Which of the following statement(s) is(are) TRUE about fluoroquinolone drugs?

• A. They contain quinolone ring(s)
• B. They inhibit RNA polymerase
• C. They bind to bacterial topoisomerase
• D. They bind to 23S rRNA within the 50S ribosome subunit

Hint:

Fluoroquinolones are DNA synthesis inhibitors, not protein or RNA synthesis inhibitors.
Remember the distinction: Rifampicin targets RNA polymerase; macrolides target ribosomes; fluoroquinolones target topoisomerases.
The presence of a fluorine atom in their structure enhances antibacterial activity and pharmacokinetics.

Answer 1

The Correct Option is A, C

Step 1: Fluoroquinolones are synthetic broad-spectrum antibiotics that contain a quinolone ring structure.
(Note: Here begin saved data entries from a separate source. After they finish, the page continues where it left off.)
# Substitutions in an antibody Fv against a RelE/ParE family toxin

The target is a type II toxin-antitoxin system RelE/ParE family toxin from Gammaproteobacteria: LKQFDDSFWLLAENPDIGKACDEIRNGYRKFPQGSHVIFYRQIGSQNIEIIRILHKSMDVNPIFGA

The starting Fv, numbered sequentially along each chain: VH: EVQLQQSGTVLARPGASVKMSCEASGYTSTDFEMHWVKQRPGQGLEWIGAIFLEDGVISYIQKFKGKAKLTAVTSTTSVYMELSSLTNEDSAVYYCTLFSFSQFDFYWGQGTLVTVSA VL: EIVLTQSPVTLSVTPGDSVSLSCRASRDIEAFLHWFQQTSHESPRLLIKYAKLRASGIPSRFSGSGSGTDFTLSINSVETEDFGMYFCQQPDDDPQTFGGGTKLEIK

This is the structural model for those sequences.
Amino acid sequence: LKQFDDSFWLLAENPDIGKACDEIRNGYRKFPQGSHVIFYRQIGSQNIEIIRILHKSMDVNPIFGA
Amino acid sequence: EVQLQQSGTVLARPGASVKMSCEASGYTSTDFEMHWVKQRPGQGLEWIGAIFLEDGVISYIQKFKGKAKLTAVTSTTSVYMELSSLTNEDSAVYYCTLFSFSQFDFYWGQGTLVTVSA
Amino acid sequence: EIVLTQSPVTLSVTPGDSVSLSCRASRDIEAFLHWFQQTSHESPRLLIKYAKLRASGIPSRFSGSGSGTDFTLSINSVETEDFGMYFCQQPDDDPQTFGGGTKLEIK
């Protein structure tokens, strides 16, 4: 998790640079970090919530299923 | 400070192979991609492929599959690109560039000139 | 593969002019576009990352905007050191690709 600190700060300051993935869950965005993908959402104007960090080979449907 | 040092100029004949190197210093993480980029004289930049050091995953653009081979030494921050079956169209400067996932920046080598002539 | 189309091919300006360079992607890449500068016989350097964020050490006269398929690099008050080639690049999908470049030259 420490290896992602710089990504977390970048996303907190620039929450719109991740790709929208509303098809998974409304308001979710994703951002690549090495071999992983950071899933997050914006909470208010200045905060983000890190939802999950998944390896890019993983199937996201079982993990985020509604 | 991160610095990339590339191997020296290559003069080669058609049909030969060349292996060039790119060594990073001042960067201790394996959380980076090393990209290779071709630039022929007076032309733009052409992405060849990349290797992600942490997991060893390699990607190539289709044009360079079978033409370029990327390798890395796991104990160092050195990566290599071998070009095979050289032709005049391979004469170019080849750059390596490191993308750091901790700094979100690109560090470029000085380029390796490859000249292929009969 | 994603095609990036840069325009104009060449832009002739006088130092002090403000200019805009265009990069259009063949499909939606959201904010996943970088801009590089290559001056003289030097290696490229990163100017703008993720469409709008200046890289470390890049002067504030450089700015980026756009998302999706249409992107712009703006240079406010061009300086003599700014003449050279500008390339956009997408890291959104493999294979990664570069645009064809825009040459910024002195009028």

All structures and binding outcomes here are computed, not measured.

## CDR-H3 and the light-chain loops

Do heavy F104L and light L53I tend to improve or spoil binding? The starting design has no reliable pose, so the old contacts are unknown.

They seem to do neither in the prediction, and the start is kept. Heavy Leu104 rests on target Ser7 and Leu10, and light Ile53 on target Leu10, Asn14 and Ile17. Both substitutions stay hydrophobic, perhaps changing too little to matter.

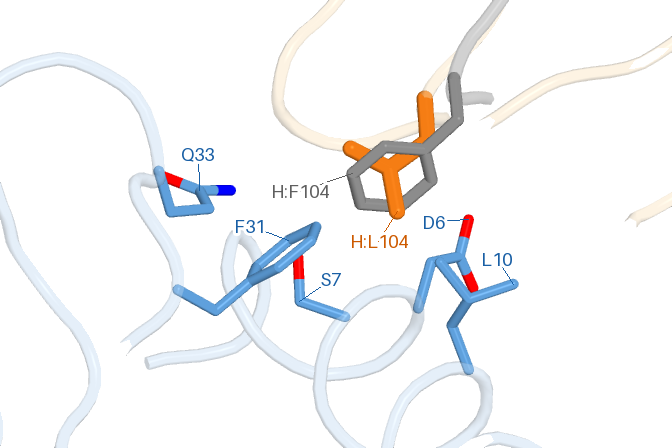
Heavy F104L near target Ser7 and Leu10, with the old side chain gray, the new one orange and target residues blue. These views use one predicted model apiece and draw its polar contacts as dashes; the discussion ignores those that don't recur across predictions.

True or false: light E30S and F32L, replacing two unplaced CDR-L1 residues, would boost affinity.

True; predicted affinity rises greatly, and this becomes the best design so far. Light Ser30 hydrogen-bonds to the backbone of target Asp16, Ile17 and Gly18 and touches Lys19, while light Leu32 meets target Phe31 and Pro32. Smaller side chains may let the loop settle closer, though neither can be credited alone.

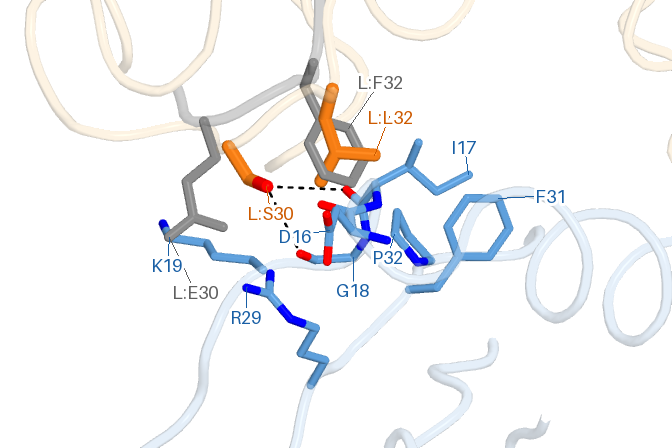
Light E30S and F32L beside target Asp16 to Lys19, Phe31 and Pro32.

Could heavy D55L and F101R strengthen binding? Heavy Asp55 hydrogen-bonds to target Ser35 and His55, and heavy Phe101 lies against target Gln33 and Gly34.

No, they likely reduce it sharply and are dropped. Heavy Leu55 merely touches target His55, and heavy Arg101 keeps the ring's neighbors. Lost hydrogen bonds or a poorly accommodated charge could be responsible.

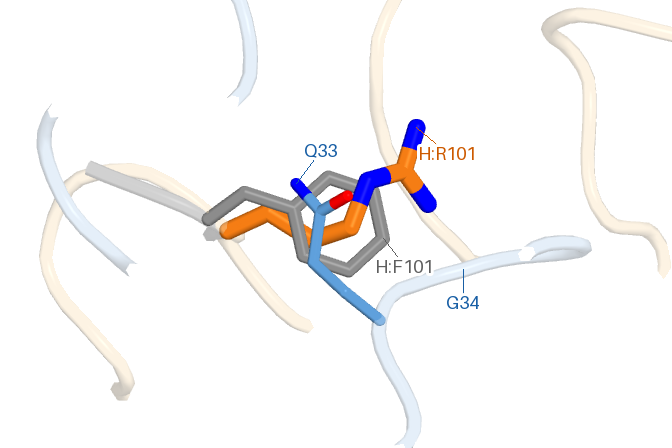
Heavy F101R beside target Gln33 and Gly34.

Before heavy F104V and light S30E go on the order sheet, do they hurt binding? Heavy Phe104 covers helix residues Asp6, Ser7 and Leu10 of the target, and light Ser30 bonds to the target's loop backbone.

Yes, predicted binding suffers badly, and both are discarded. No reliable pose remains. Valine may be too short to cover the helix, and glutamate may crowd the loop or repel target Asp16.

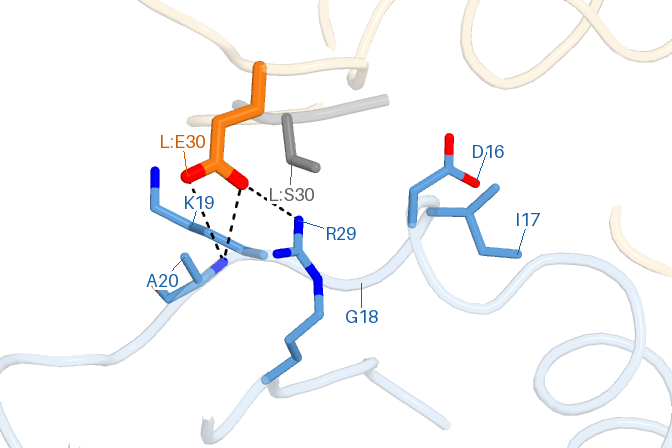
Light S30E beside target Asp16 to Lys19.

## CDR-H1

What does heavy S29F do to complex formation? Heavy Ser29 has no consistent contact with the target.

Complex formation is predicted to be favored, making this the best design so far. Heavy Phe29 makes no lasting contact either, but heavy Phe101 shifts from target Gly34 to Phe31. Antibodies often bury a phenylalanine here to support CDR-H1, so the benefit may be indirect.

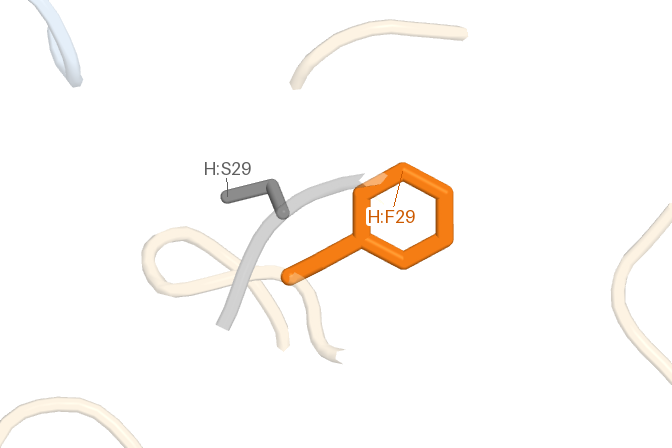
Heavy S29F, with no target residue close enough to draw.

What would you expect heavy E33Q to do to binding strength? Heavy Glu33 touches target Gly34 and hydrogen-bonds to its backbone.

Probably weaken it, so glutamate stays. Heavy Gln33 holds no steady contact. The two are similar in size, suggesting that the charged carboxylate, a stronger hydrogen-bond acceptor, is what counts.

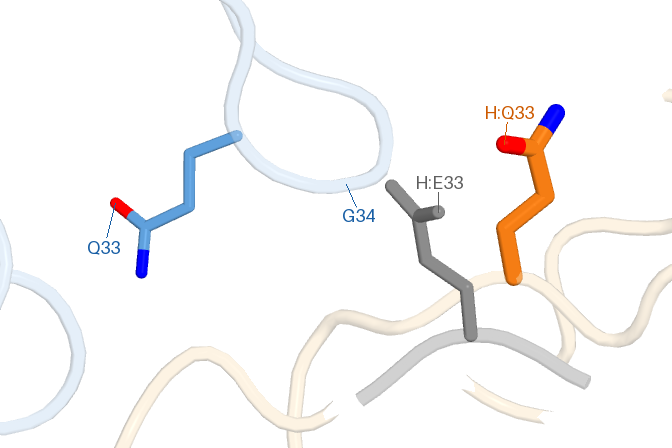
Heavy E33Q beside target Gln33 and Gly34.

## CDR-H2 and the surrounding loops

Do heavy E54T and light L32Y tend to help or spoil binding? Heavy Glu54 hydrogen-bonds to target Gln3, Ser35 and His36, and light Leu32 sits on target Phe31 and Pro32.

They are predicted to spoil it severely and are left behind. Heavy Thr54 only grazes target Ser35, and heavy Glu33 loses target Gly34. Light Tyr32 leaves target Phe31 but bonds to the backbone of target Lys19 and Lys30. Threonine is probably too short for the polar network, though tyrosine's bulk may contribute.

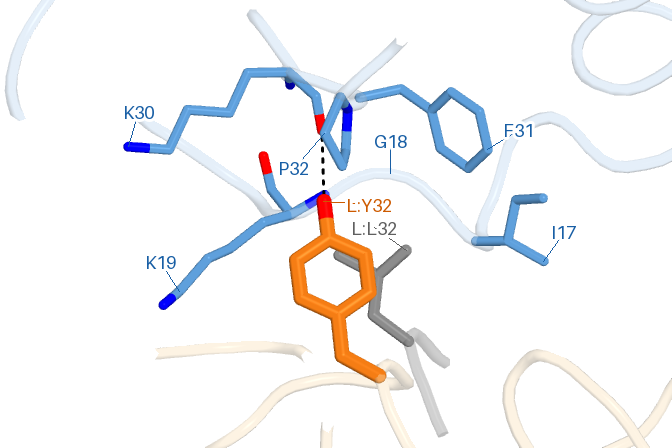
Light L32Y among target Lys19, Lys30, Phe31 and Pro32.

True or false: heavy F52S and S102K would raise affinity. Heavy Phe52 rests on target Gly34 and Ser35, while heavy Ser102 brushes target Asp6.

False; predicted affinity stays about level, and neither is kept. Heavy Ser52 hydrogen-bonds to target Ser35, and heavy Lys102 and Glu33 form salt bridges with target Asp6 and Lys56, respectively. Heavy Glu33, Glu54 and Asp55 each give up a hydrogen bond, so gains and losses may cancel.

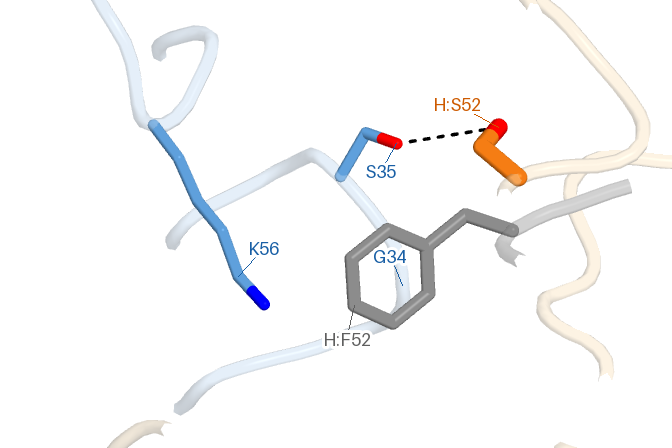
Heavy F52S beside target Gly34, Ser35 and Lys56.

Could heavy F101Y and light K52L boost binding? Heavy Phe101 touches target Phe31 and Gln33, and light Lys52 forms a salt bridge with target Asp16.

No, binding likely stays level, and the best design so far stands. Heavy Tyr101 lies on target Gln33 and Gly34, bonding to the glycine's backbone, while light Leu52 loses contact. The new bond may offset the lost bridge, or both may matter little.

This is their defining chemical feature (so option A is correct).
Step 2: They act by inhibiting bacterial DNA gyrase (topoisomerase II) and topoisomerase IV, which are enzymes crucial for DNA replication and transcription (so option C is correct).
Step 3: They do not inhibit RNA polymerase; this mechanism is characteristic of rifampicin, not fluoroquinolones (so option B is incorrect).
Step 4: They do not target ribosomes or rRNA. Binding to 23S rRNA of the 50S ribosomal subunit is the mechanism of macrolides (e.g., erythromycin), not fluoroquinolones (so option D is incorrect).
\(\therefore\) The correct statements are (A) and (C).